#### Work item
Once you reach the line with "Rank Tyr59Met against" in the material below, copy each line exactly up to and including the line with "How does Ile54Ala", and skip the pictures.

--

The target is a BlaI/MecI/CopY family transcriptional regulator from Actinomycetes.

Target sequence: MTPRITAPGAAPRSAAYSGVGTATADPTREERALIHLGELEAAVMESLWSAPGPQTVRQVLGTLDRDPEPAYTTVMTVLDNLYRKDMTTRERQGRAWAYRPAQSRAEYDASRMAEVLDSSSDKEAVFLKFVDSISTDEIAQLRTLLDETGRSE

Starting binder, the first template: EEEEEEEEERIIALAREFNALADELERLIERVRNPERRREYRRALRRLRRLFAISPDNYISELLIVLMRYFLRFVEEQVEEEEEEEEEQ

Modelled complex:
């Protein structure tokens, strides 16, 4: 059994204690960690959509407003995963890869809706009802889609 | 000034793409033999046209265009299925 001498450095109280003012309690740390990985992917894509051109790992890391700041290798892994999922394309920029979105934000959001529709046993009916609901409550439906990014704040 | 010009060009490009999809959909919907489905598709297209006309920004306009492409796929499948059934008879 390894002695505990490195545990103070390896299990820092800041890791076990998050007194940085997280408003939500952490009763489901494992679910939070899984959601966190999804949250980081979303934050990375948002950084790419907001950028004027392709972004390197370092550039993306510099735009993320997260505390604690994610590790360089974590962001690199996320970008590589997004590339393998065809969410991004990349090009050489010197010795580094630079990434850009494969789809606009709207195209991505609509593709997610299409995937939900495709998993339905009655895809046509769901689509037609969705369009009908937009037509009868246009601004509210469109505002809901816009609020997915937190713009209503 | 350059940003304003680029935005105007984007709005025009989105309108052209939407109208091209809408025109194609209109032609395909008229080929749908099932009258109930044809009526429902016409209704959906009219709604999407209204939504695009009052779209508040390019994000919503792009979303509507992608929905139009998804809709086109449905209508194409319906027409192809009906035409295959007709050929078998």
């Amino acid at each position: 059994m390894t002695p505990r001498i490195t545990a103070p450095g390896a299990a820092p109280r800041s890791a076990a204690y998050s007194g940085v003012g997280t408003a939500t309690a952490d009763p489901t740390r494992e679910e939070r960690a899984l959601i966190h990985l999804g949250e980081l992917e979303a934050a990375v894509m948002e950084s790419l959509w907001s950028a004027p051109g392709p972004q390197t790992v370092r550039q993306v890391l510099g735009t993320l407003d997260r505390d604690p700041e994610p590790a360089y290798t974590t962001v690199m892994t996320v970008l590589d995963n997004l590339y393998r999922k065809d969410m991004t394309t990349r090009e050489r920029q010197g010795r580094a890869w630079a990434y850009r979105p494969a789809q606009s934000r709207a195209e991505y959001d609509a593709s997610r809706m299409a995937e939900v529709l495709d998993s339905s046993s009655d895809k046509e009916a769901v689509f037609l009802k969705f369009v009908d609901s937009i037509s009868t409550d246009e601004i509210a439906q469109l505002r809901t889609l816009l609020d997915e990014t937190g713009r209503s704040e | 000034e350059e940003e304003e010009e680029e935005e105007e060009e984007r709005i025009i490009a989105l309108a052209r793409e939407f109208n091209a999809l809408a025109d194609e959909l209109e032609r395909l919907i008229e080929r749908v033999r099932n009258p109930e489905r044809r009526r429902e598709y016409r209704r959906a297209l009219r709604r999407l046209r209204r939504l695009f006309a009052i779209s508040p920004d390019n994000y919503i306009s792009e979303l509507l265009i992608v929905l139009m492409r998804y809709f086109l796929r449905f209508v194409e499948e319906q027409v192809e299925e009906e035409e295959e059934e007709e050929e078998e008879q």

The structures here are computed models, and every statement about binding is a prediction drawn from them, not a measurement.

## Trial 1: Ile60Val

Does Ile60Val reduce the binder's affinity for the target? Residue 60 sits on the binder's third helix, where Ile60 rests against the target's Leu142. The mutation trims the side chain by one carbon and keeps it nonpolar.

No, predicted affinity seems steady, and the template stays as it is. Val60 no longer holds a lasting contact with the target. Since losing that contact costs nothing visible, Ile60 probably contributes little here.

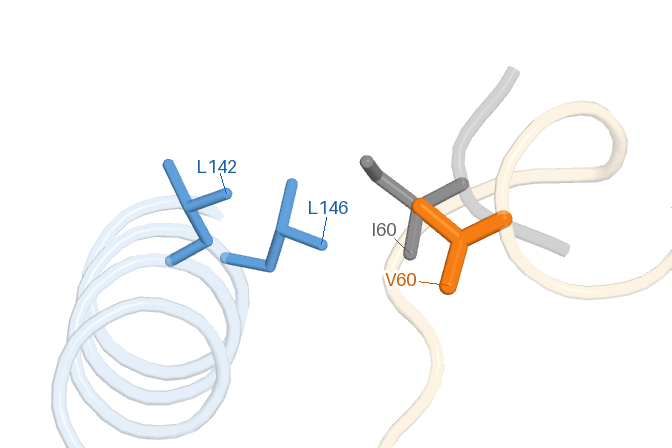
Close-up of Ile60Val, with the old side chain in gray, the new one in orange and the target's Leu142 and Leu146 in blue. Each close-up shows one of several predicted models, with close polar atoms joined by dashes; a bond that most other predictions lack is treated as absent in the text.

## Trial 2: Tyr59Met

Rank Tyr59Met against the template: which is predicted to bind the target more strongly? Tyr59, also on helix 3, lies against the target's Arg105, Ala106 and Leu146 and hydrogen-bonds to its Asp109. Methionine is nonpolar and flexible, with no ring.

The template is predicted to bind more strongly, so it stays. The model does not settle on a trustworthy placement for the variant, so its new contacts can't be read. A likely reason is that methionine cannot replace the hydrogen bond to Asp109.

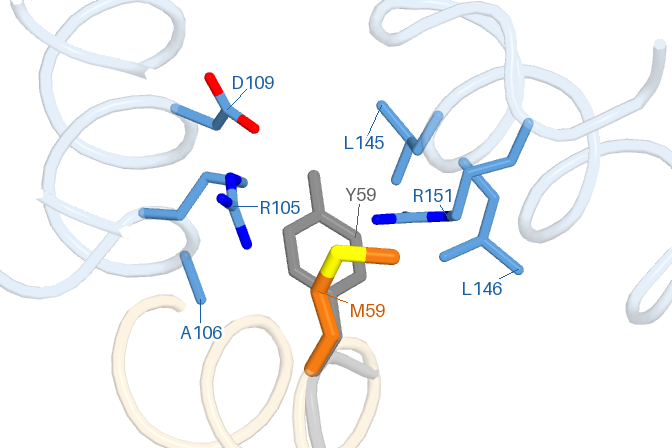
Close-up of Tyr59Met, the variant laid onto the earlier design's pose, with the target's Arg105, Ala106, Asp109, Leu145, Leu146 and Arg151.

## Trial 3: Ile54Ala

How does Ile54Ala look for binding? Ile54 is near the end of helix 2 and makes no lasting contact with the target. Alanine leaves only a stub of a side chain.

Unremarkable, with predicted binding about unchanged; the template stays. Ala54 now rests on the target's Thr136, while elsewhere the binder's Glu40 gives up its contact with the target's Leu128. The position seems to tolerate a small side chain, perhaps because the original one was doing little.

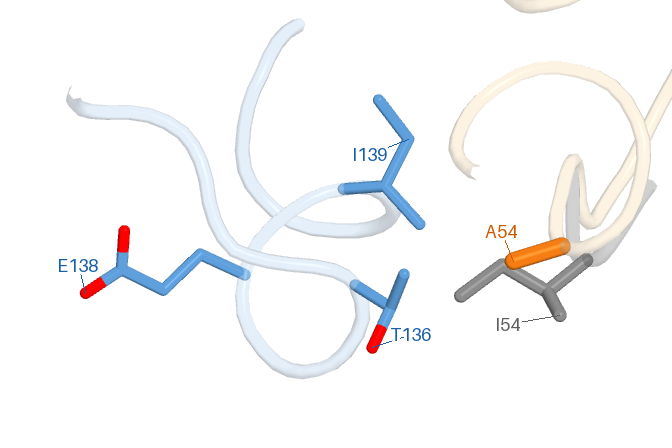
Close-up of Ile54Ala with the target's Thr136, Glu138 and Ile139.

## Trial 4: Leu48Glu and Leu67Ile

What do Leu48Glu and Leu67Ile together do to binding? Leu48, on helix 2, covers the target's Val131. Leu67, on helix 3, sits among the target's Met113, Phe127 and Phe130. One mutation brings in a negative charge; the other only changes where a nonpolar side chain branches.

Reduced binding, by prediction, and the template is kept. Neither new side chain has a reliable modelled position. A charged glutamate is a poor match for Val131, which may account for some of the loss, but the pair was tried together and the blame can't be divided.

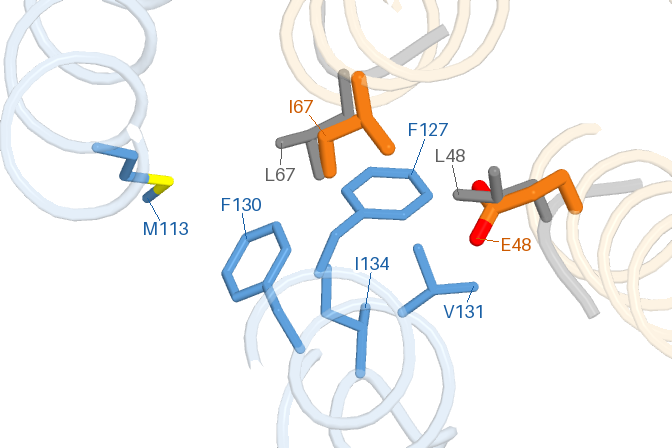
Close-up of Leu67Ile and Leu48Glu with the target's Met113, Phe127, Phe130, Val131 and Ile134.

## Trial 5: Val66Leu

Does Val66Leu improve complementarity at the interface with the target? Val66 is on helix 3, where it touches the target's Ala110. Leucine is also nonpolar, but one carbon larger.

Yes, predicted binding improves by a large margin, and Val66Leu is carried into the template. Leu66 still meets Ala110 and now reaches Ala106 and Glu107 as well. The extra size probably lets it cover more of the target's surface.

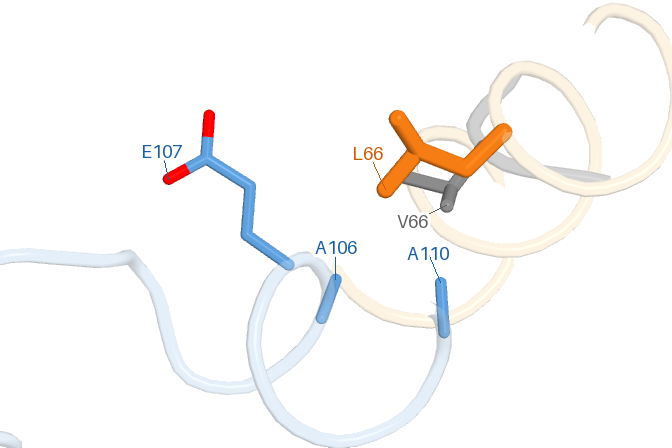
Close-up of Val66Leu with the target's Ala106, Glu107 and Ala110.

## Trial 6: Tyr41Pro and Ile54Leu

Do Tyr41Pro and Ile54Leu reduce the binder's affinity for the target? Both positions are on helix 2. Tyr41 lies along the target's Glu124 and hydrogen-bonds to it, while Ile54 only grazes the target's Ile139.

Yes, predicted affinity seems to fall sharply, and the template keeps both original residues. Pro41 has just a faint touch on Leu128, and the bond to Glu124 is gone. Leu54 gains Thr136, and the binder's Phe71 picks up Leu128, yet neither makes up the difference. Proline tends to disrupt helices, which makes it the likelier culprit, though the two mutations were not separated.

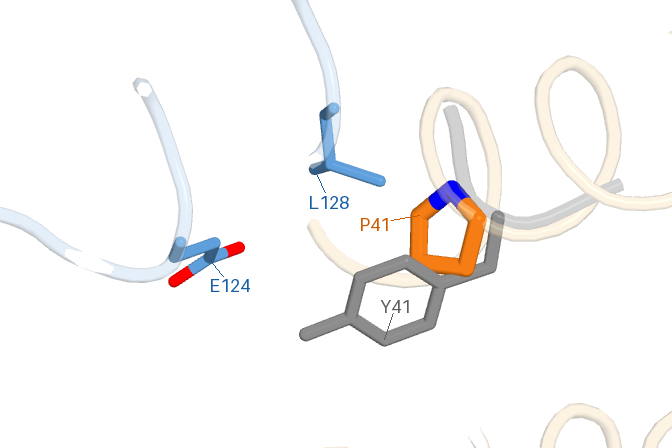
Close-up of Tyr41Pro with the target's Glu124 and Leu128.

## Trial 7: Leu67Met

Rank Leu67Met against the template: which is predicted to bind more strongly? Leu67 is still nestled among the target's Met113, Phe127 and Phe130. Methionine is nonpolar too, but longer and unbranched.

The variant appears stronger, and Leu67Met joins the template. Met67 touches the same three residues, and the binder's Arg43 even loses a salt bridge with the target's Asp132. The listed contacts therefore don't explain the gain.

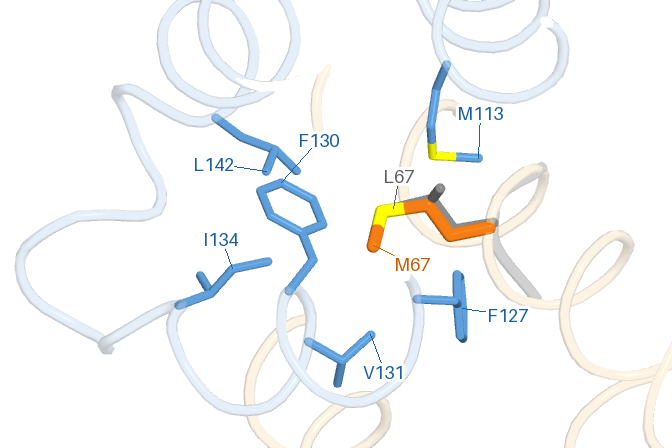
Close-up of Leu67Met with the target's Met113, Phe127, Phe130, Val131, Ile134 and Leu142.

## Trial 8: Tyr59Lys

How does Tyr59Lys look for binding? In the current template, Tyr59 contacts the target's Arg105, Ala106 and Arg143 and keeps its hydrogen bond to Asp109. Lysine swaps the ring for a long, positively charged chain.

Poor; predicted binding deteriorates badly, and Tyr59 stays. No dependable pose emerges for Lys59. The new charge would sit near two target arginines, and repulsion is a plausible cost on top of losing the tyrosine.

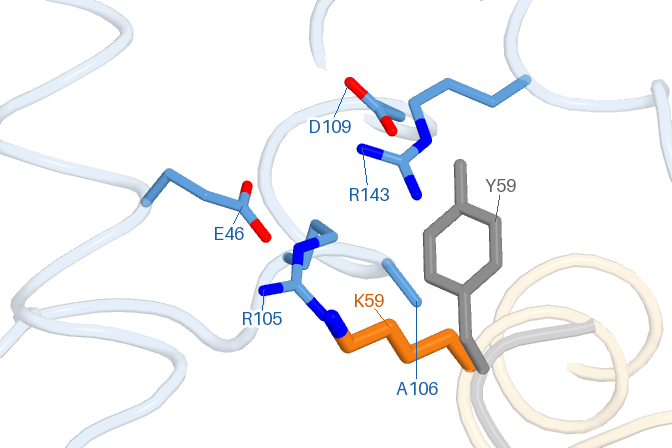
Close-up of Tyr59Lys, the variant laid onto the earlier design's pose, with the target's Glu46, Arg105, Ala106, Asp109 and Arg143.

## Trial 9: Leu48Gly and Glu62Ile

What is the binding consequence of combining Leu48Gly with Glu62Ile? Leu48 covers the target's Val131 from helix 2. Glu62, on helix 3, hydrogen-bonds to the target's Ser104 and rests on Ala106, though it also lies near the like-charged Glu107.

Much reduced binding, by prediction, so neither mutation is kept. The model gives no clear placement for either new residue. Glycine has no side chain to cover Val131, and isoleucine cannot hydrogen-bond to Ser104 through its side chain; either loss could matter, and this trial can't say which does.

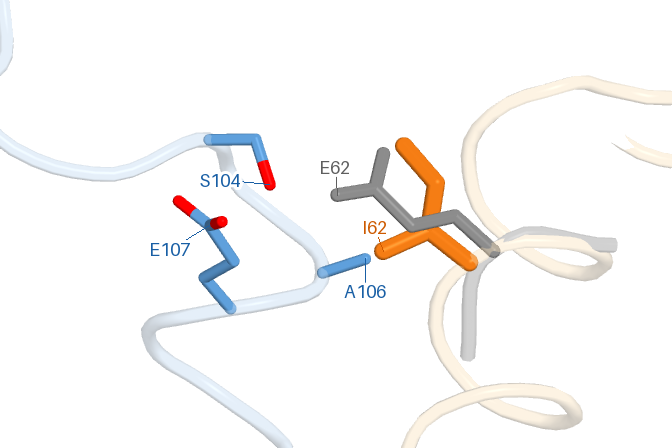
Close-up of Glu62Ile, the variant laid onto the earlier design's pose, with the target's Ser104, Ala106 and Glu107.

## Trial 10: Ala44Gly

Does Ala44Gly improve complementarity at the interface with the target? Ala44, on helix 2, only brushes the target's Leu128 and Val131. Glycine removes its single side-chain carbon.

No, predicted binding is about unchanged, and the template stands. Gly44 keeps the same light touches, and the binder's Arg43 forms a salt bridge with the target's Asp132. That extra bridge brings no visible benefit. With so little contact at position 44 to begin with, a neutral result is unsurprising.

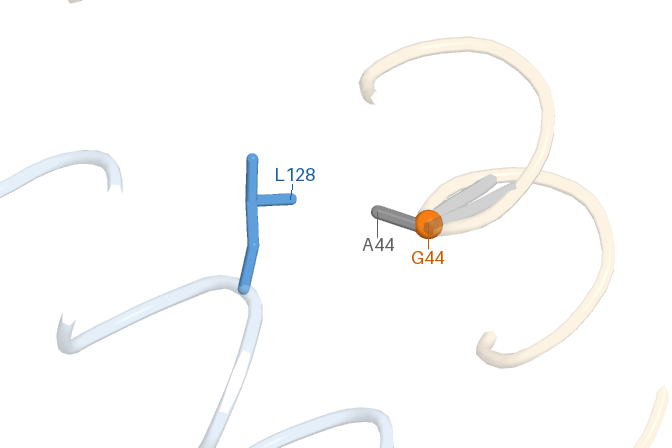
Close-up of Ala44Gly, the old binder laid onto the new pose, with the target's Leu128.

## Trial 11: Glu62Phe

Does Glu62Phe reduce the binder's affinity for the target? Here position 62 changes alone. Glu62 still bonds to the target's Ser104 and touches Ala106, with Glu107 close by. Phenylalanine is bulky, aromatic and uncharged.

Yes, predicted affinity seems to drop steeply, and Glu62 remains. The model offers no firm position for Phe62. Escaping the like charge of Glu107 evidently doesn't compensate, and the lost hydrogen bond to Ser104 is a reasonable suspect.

--

#### Exercise response
Rank Tyr59Met against the template: which is predicted to bind the target more strongly? Tyr59, also on helix 3, lies against the target's Arg105, Ala106 and Leu146 and hydrogen-bonds to its Asp109. Methionine is nonpolar and flexible, with no ring.

The template is predicted to bind more strongly, so it stays. The model does not settle on a trustworthy placement for the variant, so its new contacts can't be read. A likely reason is that methionine cannot replace the hydrogen bond to Asp109.

Close-up of Tyr59Met, the variant laid onto the earlier design's pose, with the target's Arg105, Ala106, Asp109, Leu145, Leu146 and Arg151.

## Trial 3: Ile54Ala

How does Ile54Ala look for binding? Ile54 is near the end of helix 2 and makes no lasting contact with the target. Alanine leaves only a stub of a side chain.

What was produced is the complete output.